:: DIRECTIONS FOR THIS TASK ::
In the entries below, repeat only the lines between those holding "acid at each" and "S99D near target", inclusive. Leave pictures out.

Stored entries

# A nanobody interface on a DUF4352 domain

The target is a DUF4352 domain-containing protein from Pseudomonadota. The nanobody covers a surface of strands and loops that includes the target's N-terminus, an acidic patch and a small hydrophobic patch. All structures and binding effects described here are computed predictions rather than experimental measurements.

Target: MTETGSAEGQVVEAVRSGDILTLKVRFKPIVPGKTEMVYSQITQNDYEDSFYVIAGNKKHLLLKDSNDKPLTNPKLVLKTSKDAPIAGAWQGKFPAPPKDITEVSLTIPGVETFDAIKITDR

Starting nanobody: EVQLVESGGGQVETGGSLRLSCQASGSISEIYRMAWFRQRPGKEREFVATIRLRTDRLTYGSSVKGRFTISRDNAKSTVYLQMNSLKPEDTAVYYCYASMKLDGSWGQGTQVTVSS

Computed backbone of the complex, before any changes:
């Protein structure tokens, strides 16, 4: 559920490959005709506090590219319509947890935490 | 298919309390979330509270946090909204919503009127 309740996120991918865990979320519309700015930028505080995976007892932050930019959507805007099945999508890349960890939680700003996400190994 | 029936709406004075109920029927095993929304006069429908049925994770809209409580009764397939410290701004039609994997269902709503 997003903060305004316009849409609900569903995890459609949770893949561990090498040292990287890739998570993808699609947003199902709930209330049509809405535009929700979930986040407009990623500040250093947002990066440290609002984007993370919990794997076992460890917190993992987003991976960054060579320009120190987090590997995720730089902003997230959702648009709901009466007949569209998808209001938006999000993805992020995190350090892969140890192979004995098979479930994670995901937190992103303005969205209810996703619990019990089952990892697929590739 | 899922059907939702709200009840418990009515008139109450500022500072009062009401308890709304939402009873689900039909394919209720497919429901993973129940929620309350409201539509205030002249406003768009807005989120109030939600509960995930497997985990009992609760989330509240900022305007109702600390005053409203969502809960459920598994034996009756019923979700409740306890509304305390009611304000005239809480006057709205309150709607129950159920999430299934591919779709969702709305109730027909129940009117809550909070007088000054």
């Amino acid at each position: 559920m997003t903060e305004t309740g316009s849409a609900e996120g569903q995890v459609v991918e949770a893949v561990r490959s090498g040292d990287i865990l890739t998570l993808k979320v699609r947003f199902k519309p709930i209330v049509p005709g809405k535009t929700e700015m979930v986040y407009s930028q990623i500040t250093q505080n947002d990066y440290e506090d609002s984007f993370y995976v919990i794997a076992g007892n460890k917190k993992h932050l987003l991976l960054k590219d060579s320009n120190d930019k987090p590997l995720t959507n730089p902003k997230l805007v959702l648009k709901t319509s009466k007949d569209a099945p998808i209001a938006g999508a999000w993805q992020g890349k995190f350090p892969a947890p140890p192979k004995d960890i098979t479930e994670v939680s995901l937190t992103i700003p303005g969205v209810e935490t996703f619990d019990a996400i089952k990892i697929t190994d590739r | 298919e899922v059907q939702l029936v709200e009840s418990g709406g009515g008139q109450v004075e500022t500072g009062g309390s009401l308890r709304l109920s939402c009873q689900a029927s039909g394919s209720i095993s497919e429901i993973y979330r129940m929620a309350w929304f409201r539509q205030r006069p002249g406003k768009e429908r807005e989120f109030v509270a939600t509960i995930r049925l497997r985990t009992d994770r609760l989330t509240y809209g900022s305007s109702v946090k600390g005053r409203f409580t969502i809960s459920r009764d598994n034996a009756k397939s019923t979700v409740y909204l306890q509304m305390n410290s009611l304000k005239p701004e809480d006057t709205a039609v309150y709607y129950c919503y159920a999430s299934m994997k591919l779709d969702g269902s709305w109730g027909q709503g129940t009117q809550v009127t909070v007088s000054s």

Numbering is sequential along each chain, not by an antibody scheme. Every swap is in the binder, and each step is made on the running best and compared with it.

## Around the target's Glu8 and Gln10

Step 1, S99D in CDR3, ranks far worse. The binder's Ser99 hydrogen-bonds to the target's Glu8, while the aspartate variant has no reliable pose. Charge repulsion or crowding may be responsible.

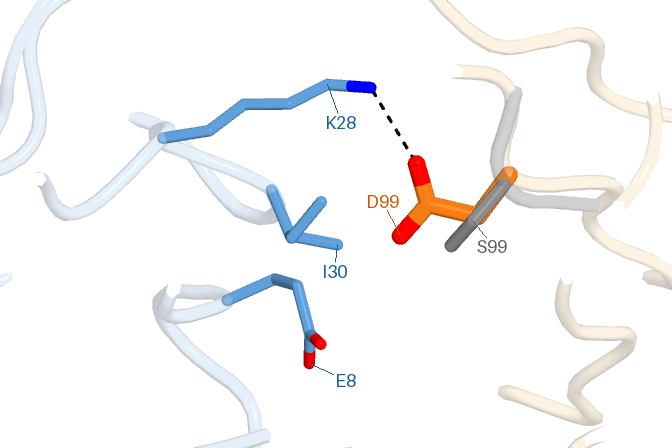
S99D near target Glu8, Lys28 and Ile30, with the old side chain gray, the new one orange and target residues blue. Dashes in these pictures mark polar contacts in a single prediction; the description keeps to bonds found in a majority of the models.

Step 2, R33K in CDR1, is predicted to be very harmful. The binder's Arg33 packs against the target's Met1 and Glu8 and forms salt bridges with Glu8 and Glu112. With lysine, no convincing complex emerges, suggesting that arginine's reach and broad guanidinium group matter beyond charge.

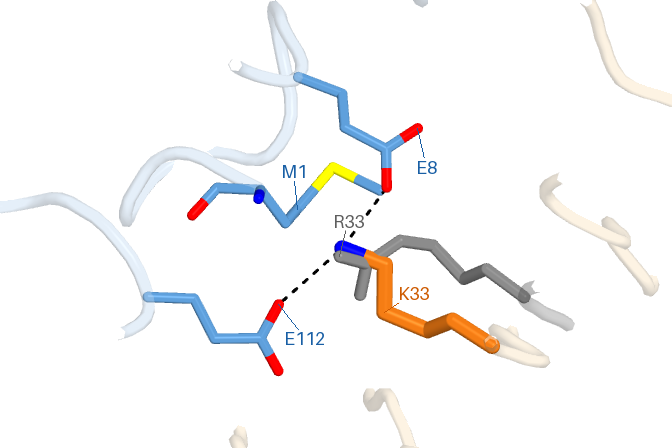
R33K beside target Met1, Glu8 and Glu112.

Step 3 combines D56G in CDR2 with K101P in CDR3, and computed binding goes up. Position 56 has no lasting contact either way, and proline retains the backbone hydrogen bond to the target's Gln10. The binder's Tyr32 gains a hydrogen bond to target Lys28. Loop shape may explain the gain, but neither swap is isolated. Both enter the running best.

:: EXERCISE OUTPUT ::
């Amino acid at each position: 559920m997003t903060e305004t309740g316009s849409a609900e996120g569903q995890v459609v991918e949770a893949v561990r490959s090498g040292d990287i865990l890739t998570l993808k979320v699609r947003f199902k519309p709930i209330v049509p005709g809405k535009t929700e700015m979930v986040y407009s930028q990623i500040t250093q505080n947002d990066y440290e506090d609002s984007f993370y995976v919990i794997a076992g007892n460890k917190k993992h932050l987003l991976l960054k590219d060579s320009n120190d930019k987090p590997l995720t959507n730089p902003k997230l805007v959702l648009k709901t319509s009466k007949d569209a099945p998808i209001a938006g999508a999000w993805q992020g890349k995190f350090p892969a947890p140890p192979k004995d960890i098979t479930e994670v939680s995901l937190t992103i700003p303005g969205v209810e935490t996703f619990d019990a996400i089952k990892i697929t190994d590739r | 298919e899922v059907q939702l029936v709200e009840s418990g709406g009515g008139q109450v004075e500022t500072g009062g309390s009401l308890r709304l109920s939402c009873q689900a029927s039909g394919s209720i095993s497919e429901i993973y979330r129940m929620a309350w929304f409201r539509q205030r006069p002249g406003k768009e429908r807005e989120f109030v509270a939600t509960i995930r049925l497997r985990t009992d994770r609760l989330t509240y809209g900022s305007s109702v946090k600390g005053r409203f409580t969502i809960s459920r009764d598994n034996a009756k397939s019923t979700v409740y909204l306890q509304m305390n410290s009611l304000k005239p701004e809480d006057t709205a039609v309150y709607y129950c919503y159920a999430s299934m994997k591919l779709d969702g269902s709305w109730g027909q709503g129940t009117q809550v009127t909070v007088s000054s």

Numbering is sequential along each chain, not by an antibody scheme. Every swap is in the binder, and each step is made on the running best and compared with it.

## Around the target's Glu8 and Gln10

Step 1, S99D in CDR3, ranks far worse. The binder's Ser99 hydrogen-bonds to the target's Glu8, while the aspartate variant has no reliable pose. Charge repulsion or crowding may be responsible.

S99D near target Glu8, Lys28 and Ile30, with the old side chain gray, the new one orange and target residues blue. Dashes in these pictures mark polar contacts in a single prediction; the description keeps to bonds found in a majority of the models.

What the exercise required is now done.